History has an inconvenient habit of organizing itself into natural periods that are just slightly longer than nice round numbers.1 Historians like to solve this problem by attaching the adjective long to periods (eg: the 125-year long nineteenth century).
These long periods tend to have shorter crisis periods inset in them, like gemstones in jewelry, that tend to have non-periodized names. For example, the Great Depression and World War 2 were crisis periods within the long twentieth century (which has no consensus definition; I define it as ~1890-2021). Though popular periodizations tend to use such crises as period boundaries (as in “post-War era”), in general that’s not useful for historical analysis, and not what historians seem to do. This is because when the dust settles around a crisis, it usually becomes clear that it was a logical part of the longer period, with a long run-up of causation, and a shorter aftermath of consequences.2 So both the Great Depression and World War 2 fit naturally into the story of the long twentieth century. Exciting and intense periods tend to fit in the middles of longer stories, rather than at the beginnings or ends.

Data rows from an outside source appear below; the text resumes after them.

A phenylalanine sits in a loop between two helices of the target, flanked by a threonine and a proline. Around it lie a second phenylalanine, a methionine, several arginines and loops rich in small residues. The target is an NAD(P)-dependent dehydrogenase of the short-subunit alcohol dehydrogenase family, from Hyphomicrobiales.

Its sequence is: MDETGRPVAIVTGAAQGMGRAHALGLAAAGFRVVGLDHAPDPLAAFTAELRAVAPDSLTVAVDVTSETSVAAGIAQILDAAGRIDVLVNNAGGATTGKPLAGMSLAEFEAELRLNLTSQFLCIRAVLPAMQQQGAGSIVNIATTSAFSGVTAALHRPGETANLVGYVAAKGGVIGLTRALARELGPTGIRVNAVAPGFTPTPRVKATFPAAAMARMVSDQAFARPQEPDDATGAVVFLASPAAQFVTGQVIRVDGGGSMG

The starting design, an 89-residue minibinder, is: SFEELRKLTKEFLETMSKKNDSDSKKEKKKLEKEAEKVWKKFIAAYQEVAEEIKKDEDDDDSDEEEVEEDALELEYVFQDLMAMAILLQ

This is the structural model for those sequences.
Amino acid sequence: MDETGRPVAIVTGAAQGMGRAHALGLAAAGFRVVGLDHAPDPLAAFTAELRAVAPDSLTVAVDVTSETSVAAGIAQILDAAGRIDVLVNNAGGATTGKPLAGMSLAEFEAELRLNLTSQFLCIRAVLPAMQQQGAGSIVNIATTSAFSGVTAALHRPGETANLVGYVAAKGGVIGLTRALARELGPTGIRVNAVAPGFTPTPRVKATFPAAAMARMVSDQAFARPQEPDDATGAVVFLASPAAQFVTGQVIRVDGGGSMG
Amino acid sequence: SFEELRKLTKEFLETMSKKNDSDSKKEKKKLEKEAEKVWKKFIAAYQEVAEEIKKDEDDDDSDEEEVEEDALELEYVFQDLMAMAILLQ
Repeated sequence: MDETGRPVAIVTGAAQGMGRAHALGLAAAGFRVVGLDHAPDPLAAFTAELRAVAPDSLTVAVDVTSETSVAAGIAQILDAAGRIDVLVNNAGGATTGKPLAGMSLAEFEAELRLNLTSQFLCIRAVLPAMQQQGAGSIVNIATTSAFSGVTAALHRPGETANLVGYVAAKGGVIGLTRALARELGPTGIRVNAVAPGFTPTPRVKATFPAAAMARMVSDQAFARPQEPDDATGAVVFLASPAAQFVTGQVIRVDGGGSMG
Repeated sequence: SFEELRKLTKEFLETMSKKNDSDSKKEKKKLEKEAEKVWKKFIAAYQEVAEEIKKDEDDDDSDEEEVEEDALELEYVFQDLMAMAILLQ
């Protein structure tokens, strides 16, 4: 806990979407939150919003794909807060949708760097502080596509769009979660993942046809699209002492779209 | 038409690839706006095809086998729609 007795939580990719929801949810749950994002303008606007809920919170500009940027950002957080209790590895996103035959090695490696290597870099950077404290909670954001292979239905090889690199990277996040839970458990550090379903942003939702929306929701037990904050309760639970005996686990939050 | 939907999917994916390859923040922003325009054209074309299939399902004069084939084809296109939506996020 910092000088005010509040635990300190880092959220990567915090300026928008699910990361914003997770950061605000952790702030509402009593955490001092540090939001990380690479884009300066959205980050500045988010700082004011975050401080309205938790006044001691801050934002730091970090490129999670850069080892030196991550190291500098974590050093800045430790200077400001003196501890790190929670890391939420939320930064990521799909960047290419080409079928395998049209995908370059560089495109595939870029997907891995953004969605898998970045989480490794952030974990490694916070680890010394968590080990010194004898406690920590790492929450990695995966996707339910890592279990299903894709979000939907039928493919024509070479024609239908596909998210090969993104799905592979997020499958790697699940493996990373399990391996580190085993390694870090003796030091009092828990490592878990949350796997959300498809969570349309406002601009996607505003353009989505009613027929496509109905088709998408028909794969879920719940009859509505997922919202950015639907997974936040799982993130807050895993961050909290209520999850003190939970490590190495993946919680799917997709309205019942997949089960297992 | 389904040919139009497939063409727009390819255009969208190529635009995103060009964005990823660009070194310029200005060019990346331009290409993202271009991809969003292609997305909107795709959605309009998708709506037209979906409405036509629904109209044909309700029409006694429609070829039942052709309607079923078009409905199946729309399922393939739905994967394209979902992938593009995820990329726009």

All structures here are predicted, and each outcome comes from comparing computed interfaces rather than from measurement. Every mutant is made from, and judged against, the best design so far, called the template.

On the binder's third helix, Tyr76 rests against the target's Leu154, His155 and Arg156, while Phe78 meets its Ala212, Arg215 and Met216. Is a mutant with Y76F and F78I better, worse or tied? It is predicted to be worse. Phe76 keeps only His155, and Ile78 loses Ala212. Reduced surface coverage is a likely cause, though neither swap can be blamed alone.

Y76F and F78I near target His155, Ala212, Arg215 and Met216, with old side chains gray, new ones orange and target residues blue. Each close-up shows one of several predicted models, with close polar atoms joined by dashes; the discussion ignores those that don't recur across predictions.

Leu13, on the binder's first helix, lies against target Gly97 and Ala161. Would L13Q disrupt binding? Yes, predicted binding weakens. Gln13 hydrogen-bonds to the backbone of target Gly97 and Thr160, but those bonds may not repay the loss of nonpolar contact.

Good period boundaries, by contrast, tend to be quieter liminal passages book-ending what I called deep stories in Tempo. They are not climactic periods but periods when the energy driving the current story weakens, and the energy driving the next one starts to cohere. Period boundaries are marked not by intense moods, but by mood shifts, including brief but unmistakeable periods of undefined void-like moods and dead historical calm. Of course, the world is a big place, and there are always leaks in both directions, as well as spatial asynchronies. Some loose ends of the previous period continue into the new period, and some previews of the next period are visible in the current period. Endings and beginnings may take some time to propagate across the globe (though that’s not as true today as it used to be).
But overall, the mood of a period boundary is liminal rather than climactic, and it becomes clear that one story is ending and another beginning.

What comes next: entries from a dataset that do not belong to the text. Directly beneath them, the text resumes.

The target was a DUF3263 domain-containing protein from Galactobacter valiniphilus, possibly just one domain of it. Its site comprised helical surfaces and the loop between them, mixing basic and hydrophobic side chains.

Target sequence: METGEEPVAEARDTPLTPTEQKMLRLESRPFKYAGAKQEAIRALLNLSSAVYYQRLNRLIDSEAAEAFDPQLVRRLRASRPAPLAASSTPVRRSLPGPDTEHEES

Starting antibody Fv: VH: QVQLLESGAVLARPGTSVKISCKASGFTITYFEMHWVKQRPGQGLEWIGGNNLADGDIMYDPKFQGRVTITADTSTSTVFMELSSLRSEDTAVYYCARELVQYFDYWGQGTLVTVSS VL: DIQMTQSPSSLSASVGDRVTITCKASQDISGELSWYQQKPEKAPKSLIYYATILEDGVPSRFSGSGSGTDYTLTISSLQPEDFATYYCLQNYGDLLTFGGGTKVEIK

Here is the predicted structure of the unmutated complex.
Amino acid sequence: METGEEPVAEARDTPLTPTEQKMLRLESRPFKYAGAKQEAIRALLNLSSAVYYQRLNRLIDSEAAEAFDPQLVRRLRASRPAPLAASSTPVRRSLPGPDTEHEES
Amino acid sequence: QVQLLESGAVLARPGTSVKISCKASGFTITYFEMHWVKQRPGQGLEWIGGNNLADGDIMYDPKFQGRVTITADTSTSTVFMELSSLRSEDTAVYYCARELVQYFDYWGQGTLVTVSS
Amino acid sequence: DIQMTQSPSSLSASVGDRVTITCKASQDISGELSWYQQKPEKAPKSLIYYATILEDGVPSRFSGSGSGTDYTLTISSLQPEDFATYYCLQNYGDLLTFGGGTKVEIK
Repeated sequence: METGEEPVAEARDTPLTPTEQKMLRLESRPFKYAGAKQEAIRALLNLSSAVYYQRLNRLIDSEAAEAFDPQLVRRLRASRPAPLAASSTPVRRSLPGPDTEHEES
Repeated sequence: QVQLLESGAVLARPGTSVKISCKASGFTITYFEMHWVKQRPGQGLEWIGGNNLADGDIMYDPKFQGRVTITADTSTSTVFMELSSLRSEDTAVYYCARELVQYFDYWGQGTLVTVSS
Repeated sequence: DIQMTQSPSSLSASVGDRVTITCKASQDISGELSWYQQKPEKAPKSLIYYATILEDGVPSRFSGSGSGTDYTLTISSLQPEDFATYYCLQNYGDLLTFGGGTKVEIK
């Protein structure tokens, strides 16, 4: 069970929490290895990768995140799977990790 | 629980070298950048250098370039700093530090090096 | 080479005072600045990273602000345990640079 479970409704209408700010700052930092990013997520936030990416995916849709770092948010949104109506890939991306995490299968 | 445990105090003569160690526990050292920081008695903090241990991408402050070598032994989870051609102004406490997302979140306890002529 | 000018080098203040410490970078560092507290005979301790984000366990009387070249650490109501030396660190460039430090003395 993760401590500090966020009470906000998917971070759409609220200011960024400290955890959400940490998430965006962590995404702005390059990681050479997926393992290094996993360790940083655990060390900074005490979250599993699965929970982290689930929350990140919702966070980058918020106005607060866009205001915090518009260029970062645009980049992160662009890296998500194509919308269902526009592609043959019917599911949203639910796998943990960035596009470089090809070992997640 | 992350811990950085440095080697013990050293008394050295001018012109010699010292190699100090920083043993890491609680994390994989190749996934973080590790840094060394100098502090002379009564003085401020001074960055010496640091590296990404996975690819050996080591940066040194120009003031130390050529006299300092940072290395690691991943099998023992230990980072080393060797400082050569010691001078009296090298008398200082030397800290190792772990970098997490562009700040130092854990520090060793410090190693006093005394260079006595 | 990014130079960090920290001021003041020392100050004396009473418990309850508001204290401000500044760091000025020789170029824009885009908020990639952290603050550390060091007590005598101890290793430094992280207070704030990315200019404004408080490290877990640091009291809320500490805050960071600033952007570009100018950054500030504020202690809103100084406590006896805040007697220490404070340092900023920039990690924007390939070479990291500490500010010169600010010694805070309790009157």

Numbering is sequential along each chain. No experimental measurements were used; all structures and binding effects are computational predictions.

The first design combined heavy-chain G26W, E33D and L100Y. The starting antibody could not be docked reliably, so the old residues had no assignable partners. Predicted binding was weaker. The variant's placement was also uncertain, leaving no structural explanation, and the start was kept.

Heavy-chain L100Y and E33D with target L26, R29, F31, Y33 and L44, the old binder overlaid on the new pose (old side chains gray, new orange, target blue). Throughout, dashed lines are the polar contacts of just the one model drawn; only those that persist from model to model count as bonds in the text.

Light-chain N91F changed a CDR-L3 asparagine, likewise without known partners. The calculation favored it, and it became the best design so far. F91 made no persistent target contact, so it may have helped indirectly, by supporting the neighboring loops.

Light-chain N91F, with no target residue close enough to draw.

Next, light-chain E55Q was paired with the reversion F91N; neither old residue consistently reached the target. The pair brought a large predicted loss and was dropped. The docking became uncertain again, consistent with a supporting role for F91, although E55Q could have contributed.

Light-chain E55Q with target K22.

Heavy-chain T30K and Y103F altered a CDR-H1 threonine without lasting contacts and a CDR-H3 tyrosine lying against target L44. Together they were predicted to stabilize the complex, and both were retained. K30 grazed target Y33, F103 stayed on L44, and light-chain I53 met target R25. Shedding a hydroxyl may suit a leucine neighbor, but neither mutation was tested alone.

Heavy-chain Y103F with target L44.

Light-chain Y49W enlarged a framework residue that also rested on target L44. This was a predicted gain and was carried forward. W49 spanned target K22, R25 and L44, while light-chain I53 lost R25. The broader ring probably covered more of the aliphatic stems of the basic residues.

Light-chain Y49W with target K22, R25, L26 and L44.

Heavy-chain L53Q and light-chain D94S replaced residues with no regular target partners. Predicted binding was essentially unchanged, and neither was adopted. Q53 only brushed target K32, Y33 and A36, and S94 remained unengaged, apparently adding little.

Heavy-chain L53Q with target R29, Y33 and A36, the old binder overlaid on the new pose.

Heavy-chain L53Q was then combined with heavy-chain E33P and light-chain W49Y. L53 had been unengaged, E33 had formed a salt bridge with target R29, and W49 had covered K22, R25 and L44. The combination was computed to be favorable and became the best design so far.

A reference fictional example: the liminal moment in the Tolkien legendarium is the episode where Bilbo steals the ring from Gollum. The mood shift is palpable. The Hobbit is a light-hearted adventure story for children. The Lord of the Rings is a much darker story for adults, with a deep sense of loss and historical sadness pervading it. Though the Bilbo-Gollum episode is built around a fun game of silly riddles, there are ominous overtones that belong emotionally in the later stories. It’s not just a set up, but a mood trailer for what is to come.3
The strongest period boundaries, with the most marked mood shifts, tend to also line up stories unfolding at different scales. It’s not just a long-century boundary, but a long-half-century boundary and a long-decade boundary. Bilbo stealing the ring from Gollum is a punctuating moment on many scales. It’s not just the mood transition between the Bilbo and Frodo stories, but between eras in the history of Middle Earth.
I think the long 2022 (roughly beginning with the vaccines being widely available in mid 2021) is one such strong period boundary; a liminal passage at many levels of historical storytelling.